By the time former superintendent Jerry Weast finished his first year at the head of Montgomery County public schools, he had issued a “Call to Action” plan to close the racial academic achievement gap, hired three dozen new administrators and pushed one of the biggest budgets in memory through the County Council to launch a laundry list of programs.
Twelve years later, his successor, Joshua Starr, is winding down his inaugural year with an intentionally short list of changes. He restructured the central office, built on the close relationships Weast had forged with employee unions by brokering a controversial and generous pay raise during a tight budget cycle, and began to articulate a vision for a school system dedicated to graduating not just good students, but good people.
The leaders’ different introductions to the nation’s 16th-largest school system reflect changing marching orders and shifting educational eras. Weast ushered in a decade that became defined by No Child Left Behind, a federal law that highlighted achievement gaps by escalating the role of standardized tests. Starr is positioning himself to lead the next phase of education reform, which he hopes will bring more success by thinking beyond test-bubble sheets.

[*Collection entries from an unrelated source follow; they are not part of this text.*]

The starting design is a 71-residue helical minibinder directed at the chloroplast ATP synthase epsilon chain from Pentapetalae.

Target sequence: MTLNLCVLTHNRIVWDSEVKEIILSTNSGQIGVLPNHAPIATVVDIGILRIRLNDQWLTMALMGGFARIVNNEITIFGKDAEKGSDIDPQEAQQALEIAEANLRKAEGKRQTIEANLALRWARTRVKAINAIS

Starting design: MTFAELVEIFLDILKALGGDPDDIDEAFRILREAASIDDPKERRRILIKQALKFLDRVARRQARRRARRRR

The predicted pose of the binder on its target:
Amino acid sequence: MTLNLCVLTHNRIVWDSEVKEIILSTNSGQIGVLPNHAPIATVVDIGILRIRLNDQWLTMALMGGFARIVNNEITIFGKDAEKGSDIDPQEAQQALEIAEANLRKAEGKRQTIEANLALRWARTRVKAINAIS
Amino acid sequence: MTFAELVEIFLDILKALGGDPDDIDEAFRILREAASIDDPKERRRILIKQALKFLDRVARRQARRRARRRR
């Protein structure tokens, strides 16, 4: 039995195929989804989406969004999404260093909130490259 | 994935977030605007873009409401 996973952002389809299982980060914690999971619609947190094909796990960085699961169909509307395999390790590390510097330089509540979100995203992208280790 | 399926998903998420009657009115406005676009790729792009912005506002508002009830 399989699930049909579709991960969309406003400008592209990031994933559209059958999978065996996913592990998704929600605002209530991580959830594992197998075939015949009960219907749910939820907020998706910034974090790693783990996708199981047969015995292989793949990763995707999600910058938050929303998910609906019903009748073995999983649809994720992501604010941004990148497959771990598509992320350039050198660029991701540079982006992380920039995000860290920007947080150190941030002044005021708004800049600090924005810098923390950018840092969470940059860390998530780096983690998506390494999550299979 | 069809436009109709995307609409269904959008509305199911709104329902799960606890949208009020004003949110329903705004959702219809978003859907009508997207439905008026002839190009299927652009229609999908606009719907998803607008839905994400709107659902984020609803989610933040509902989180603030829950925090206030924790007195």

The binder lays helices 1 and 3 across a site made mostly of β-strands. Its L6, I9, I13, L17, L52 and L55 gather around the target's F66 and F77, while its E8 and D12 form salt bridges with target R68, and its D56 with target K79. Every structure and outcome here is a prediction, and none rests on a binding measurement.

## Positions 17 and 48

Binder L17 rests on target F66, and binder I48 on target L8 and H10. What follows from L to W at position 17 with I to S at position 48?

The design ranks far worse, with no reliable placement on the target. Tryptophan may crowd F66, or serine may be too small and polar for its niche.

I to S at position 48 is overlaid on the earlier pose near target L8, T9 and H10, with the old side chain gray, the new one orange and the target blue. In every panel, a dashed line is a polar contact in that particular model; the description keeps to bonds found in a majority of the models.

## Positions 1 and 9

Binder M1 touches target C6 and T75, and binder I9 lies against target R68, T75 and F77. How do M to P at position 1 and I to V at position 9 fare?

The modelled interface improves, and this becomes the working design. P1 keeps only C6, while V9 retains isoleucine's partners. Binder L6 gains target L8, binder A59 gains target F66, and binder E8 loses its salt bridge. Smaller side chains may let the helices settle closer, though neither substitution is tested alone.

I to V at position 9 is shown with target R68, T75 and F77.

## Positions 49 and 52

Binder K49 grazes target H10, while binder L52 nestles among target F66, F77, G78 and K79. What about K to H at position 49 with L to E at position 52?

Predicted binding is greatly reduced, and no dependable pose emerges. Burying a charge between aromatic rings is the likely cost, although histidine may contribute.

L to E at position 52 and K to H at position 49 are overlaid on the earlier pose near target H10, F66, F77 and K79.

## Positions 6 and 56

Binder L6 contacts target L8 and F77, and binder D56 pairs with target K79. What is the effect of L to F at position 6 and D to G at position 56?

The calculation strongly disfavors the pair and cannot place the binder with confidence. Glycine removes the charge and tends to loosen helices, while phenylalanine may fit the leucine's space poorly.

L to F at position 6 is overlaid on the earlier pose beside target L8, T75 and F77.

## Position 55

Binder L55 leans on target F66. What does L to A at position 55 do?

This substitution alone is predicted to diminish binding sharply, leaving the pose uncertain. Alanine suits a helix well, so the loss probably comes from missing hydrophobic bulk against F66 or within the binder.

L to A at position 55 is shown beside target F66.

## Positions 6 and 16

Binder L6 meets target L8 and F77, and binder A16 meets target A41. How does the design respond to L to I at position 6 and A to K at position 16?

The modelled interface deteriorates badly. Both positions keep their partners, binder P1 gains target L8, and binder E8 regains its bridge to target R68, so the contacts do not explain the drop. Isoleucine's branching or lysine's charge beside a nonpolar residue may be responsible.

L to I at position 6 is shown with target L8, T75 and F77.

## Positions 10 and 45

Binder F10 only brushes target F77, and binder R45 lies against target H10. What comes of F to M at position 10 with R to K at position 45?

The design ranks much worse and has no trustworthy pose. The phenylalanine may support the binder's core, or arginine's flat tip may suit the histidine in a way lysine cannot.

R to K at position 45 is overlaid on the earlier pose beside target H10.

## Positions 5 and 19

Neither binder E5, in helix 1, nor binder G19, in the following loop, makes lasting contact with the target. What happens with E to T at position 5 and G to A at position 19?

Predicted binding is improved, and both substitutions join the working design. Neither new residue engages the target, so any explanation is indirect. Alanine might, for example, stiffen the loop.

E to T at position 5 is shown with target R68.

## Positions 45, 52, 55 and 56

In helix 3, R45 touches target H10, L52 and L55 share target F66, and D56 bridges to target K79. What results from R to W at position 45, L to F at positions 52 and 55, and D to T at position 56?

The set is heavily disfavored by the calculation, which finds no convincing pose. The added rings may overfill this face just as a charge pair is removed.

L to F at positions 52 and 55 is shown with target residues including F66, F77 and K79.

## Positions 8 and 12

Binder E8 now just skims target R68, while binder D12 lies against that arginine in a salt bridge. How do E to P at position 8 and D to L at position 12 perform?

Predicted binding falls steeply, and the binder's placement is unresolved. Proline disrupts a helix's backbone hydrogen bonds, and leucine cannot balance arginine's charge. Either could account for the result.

“As we have become increasingly focused on rigid conceptions of what success is — that are directly aligned to standardized tests . . . are we missing something? Have we lost something? I think we have,” Starr said at a May forum at Walt Whitman High School about the importance of social and emotional learning.
In a series of book clubs and community meetings, Starr hosted discussions about the best ways to motivate students and teachers through perseverance and teamwork, and how to emphasize the emotional intelligence, creativity and communication skills that also are important in work and life.
His meetings attracted many parents, glad to participate in the intellectual exercise. But some county leaders question whether he should spend more time developing hands-on leadership and cultivating political relationships.
“Josh is a learned scholar. . . . He reads a lot of theories about schools and policies and about how kids learn. But I would like to see him get his hands dirty and drill down below what he’s read in a book,” County Council member Valerie Ervin said.
She said she was dismayed that Starr relied heavily on his staff to deal with council members in budget talks. Ervin and others on the council were especially critical of raises given to school employees.
Educators have protested the limitations of standardized tests for as long as No Child Left Behind has tied high-stakes decisions to one-day snapshots of student achievement. But Starr finds himself in a unique position to do something about it, given what he often calls the “luxury” of Montgomery’s successful track record and a window of opportunity that opened this year. After Congress failed to reauthorize the federal education law in the fall, Maryland became one of 24 states to be granted a federal waiver from its most punitive aspects.